秋山:私自身が作成することはあまりないのですが、校内の他の科目の先生が作ったパズルなどの動く課題を含む導入系の課題テンプレートを活用することがあります。
後藤:ありがとうございます。ここまででいただいたご意見を今後の参考にさせていただきます。
質疑応答
司会:ここからは質疑応答に移りたいと思います。
冒頭で蓑手先生から宿題の回収をオンラインでしているというお話があったと思いますが、その場合のチェック・丸付け・コメントなど宿題提出後の対応についてどうされてますか、という質問です。
蓑手:私の学年では”自学”と言って、自分で課題を決めて宿題をするスタイルを取っています。

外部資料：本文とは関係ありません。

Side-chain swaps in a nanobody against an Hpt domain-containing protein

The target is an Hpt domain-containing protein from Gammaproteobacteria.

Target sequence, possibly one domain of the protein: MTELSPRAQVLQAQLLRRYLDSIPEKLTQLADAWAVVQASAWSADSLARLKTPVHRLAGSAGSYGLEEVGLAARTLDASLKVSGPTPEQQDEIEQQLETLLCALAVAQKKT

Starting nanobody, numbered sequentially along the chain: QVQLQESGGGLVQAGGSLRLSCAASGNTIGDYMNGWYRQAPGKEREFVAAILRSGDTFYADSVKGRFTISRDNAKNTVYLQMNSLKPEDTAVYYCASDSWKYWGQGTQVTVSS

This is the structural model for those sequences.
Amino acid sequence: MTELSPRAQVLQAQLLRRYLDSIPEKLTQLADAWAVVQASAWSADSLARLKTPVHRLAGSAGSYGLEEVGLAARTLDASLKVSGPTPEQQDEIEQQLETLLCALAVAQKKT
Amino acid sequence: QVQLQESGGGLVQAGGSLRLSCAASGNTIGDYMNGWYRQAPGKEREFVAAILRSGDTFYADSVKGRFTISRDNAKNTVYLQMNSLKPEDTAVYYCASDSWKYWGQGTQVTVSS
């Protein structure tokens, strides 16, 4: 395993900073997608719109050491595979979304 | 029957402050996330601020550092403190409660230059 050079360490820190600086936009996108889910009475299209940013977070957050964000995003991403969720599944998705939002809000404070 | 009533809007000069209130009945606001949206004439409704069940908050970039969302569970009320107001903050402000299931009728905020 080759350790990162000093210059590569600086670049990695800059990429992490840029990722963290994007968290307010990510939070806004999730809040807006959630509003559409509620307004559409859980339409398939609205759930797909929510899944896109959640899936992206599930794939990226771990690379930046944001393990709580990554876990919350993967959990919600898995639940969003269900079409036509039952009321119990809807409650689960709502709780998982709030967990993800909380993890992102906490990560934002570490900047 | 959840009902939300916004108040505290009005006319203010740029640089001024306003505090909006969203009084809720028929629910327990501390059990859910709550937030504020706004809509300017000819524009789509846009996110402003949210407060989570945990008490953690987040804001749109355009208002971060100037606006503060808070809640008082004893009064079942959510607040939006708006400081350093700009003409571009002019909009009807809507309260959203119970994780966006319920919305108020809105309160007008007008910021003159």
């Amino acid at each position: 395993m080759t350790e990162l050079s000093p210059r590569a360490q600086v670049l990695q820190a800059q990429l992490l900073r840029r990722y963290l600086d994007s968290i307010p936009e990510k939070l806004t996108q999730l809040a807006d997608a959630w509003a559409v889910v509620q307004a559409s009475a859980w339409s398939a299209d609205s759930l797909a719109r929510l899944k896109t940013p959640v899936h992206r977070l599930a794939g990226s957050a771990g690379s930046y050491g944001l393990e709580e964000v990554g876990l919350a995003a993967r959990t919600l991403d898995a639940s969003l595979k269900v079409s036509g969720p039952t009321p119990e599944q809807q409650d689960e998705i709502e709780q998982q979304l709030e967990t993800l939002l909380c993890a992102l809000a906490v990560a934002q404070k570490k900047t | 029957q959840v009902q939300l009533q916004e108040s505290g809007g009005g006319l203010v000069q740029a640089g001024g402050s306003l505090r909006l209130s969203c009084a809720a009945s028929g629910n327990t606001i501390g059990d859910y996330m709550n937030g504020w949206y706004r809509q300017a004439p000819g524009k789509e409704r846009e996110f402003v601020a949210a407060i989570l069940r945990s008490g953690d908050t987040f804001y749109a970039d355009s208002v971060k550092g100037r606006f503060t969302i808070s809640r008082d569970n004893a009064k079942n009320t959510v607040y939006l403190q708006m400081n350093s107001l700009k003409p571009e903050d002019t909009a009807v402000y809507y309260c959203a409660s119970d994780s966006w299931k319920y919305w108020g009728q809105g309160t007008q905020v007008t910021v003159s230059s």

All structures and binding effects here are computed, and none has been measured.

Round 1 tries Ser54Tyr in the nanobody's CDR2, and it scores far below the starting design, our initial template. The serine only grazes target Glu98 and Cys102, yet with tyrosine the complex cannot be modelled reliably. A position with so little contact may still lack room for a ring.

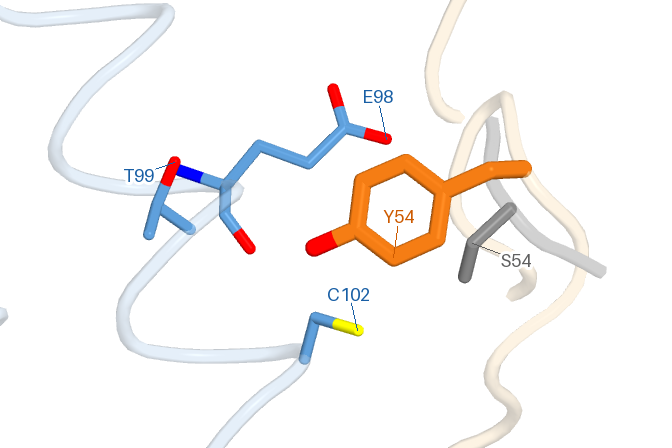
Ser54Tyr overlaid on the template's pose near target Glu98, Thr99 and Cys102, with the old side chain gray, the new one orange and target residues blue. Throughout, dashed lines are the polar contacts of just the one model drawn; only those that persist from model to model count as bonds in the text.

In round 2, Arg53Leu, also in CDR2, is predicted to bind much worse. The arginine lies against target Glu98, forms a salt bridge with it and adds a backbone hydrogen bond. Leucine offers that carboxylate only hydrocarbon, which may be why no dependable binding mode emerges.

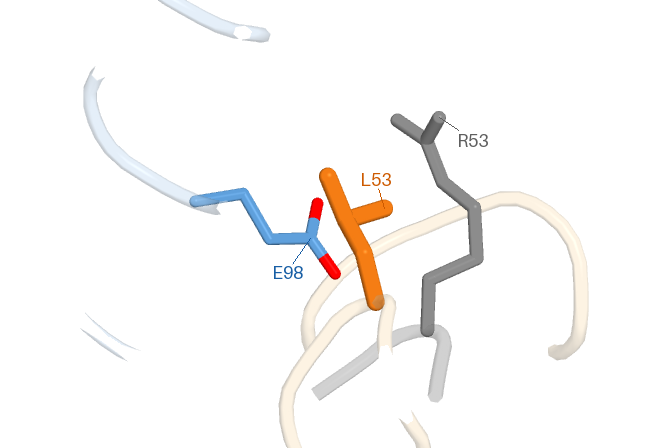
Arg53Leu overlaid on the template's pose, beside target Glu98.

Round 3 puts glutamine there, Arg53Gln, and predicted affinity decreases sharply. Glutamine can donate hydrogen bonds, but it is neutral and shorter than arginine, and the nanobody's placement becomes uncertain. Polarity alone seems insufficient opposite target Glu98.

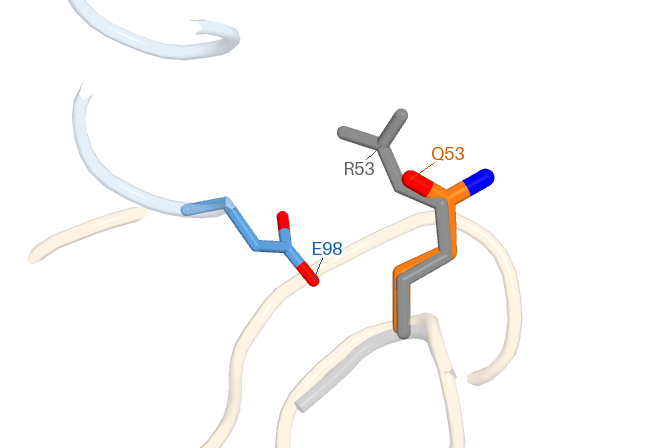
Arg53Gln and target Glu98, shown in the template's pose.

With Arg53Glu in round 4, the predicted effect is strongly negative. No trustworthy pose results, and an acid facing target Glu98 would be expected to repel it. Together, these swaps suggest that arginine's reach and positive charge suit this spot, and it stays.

始業30分前に学校に行ってスクールタクトを開くと、提出された課題がずらっと並んでいますので、児童が学校に来る前に目を通して、コメントを返しています。もちろん登校後に紙で提出する児童もいますが、量が少なく済むのでスムーズにコメントを返せます。1on1ではありませんが、個別にアドバイスや助言、励ましができるため、今までの宿題観が変わると思っていますね。
司会:次の質問です。「秋山先生と蓑手先生に質問です。アナログとICTの使い分けをどのようにされていますか?」
秋山:そうですね、今質問を読みながら直感的に思ったことをお話します。
紙は、子どもたちが自由に発想したり、強い思いをすぐに書きたいときにつかっています。あとは協働的に大きなものを作るというときです。ICTは記録としてログを残す、積み重ねるというときに使うケースが多いですね。
蓑手:私は迷ったらまずICTを使うようにしていました。気づかなかったことに気づけるためです。その中でアナログが向いていると思ったのは、覚えなきゃいけないものや、隙間時間を使うときですね。
そのほかだと、画面の大きさが限られているので、全体図を書き出しながら作業する際などは、子どもたちはノートを使っています。また、大人もそうですが、画面上だけで活動していると疲れてくるので、ちょっと体を動かしたりするときには、あえて紙を使うこともあります。
漢字は紙じゃないと覚えられないですし、計算メモも紙が便利。そのあたりの使い分けは、だんだん子どもが自分で判断できるようになってきます。
司会:子どもが自分で判断できるというのは素敵ですね。
続いて「後藤さんに個人的な要望ですが、複数のキャンバスがある時に、キャンバス別に採点や提出ができると使い勝手がよくなります」とのことです。
後藤:そうですね。よく言われることで、例えば、スタンプを押したり採点をするのをキャンバスのページごとにできるようにして欲しいというものがあります。この背景の考え方として、学習ログとの連携があります。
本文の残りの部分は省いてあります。